*What you will do*: Could you give back exactly the lines below from the one with "Analyst: Every structure" through the one with "Analyst: The predicted effect is strongly", without a single picture?

===== Dataset content

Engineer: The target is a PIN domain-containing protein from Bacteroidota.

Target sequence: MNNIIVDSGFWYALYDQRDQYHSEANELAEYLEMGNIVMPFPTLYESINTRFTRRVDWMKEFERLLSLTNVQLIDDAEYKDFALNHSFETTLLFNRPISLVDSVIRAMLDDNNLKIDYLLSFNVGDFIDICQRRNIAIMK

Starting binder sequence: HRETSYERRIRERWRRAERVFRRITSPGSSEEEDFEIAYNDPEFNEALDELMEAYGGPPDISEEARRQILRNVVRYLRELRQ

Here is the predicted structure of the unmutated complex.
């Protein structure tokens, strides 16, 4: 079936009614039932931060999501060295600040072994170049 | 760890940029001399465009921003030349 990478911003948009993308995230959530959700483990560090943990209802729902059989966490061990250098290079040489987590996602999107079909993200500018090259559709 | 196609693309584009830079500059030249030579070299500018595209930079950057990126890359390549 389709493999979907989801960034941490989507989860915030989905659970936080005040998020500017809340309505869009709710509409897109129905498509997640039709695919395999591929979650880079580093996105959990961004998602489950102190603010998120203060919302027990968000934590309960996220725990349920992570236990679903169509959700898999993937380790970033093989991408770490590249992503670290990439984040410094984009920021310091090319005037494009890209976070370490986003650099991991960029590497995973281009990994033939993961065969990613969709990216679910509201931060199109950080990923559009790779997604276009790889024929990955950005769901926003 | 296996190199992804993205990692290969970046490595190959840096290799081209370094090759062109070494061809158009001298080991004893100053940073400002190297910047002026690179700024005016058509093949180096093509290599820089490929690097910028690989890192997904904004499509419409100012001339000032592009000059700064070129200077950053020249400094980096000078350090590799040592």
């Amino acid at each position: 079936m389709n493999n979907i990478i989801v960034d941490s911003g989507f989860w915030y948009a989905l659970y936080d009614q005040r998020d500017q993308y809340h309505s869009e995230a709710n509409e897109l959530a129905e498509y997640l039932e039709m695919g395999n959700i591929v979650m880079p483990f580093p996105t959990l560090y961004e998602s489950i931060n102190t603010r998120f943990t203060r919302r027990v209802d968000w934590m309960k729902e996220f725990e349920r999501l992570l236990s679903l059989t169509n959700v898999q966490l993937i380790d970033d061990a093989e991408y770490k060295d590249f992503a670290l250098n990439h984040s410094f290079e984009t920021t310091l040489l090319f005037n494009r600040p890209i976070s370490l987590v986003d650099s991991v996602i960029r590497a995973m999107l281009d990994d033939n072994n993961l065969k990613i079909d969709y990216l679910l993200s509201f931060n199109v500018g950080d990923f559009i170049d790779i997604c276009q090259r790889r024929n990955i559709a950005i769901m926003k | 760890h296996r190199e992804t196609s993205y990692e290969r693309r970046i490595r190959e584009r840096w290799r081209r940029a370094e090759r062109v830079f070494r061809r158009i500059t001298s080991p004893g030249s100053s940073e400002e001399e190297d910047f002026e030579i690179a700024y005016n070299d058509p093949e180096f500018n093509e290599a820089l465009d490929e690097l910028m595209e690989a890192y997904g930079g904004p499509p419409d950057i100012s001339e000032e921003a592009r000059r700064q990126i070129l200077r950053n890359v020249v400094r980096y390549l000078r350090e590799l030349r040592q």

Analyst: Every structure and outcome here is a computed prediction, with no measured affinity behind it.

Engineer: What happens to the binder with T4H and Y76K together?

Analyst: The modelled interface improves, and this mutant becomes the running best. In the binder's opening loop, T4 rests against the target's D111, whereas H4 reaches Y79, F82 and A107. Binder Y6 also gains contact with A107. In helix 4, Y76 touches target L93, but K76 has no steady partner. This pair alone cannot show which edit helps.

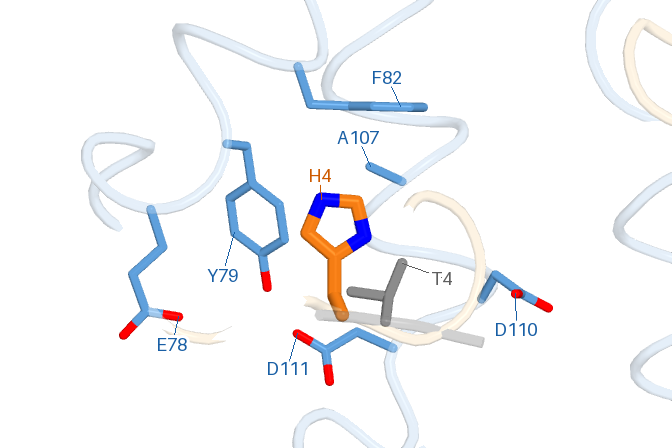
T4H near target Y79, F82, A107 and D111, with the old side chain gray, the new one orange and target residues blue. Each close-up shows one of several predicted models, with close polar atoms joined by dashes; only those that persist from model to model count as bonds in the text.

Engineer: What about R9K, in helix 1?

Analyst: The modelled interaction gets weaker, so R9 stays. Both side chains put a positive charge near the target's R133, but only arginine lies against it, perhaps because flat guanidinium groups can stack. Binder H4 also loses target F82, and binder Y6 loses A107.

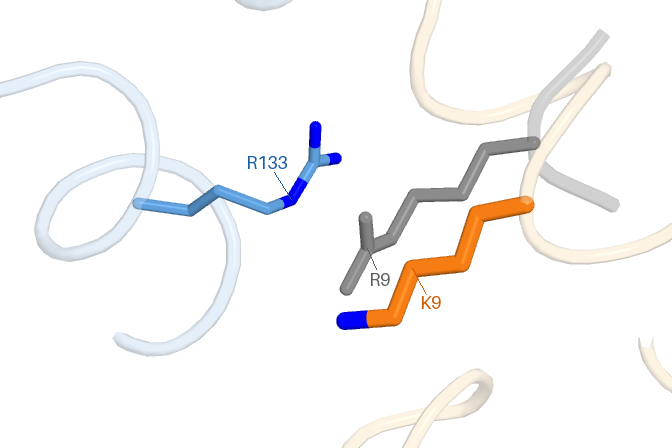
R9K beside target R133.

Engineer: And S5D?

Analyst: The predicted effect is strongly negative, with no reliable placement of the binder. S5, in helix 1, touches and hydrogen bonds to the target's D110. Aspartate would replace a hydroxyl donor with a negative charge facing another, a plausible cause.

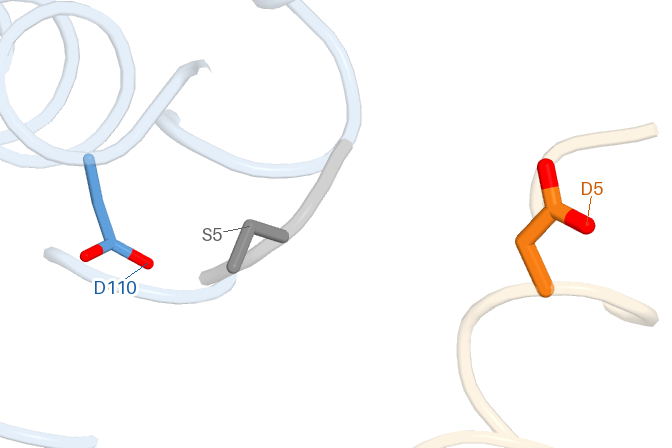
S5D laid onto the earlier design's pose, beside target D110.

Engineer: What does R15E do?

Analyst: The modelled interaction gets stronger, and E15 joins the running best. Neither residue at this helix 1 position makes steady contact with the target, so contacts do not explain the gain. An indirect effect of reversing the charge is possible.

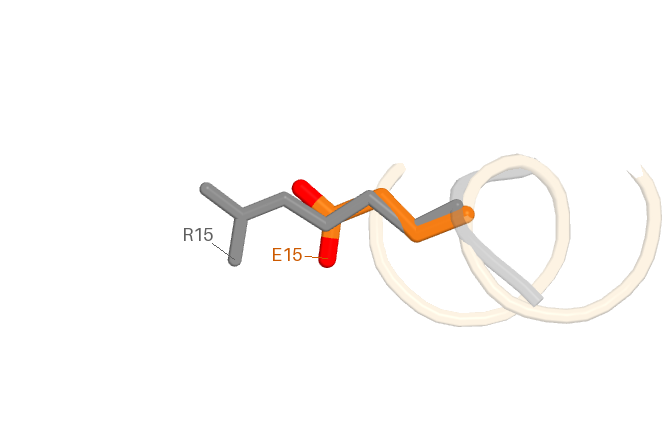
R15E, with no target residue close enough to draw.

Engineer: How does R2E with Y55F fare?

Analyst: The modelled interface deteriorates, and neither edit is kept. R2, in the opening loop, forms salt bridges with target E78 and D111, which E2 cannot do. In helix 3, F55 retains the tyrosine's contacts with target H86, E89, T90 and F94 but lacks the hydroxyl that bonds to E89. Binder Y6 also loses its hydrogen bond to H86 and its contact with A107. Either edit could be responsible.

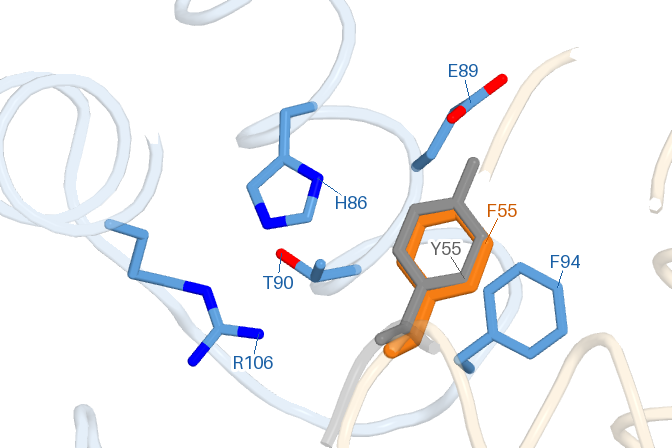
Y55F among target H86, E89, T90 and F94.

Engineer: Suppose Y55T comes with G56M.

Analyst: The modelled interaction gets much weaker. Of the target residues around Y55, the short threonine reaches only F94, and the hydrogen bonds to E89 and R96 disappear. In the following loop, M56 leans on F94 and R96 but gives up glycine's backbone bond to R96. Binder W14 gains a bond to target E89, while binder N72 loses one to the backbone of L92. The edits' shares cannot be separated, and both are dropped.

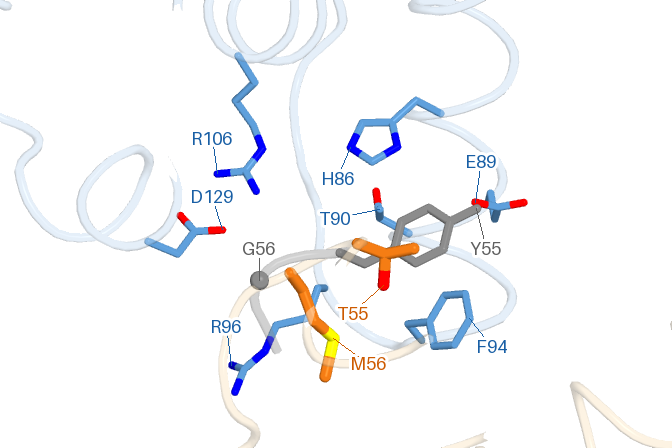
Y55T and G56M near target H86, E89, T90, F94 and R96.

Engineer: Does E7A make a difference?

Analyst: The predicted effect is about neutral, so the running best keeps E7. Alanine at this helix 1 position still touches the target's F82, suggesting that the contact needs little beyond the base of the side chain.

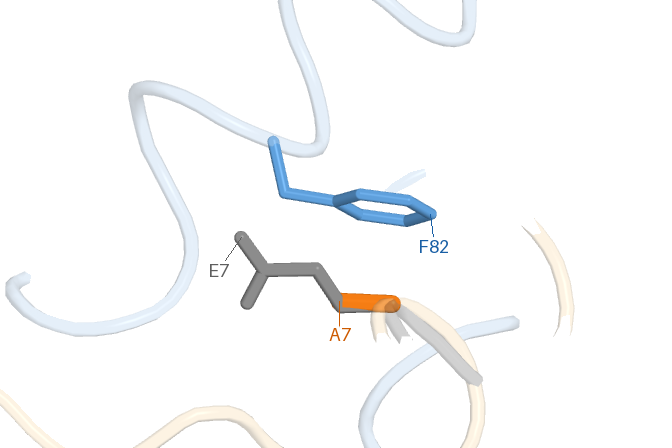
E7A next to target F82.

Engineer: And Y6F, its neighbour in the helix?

==========

*Answer to this exercise*:
Analyst: Every structure and outcome here is a computed prediction, with no measured affinity behind it.

Engineer: What happens to the binder with T4H and Y76K together?

Analyst: The modelled interface improves, and this mutant becomes the running best. In the binder's opening loop, T4 rests against the target's D111, whereas H4 reaches Y79, F82 and A107. Binder Y6 also gains contact with A107. In helix 4, Y76 touches target L93, but K76 has no steady partner. This pair alone cannot show which edit helps.

T4H near target Y79, F82, A107 and D111, with the old side chain gray, the new one orange and target residues blue. Each close-up shows one of several predicted models, with close polar atoms joined by dashes; only those that persist from model to model count as bonds in the text.

Engineer: What about R9K, in helix 1?

Analyst: The modelled interaction gets weaker, so R9 stays. Both side chains put a positive charge near the target's R133, but only arginine lies against it, perhaps because flat guanidinium groups can stack. Binder H4 also loses target F82, and binder Y6 loses A107.

R9K beside target R133.

Engineer: And S5D?

Analyst: The predicted effect is strongly negative, with no reliable placement of the binder. S5, in helix 1, touches and hydrogen bonds to the target's D110. Aspartate would replace a hydroxyl donor with a negative charge facing another, a plausible cause.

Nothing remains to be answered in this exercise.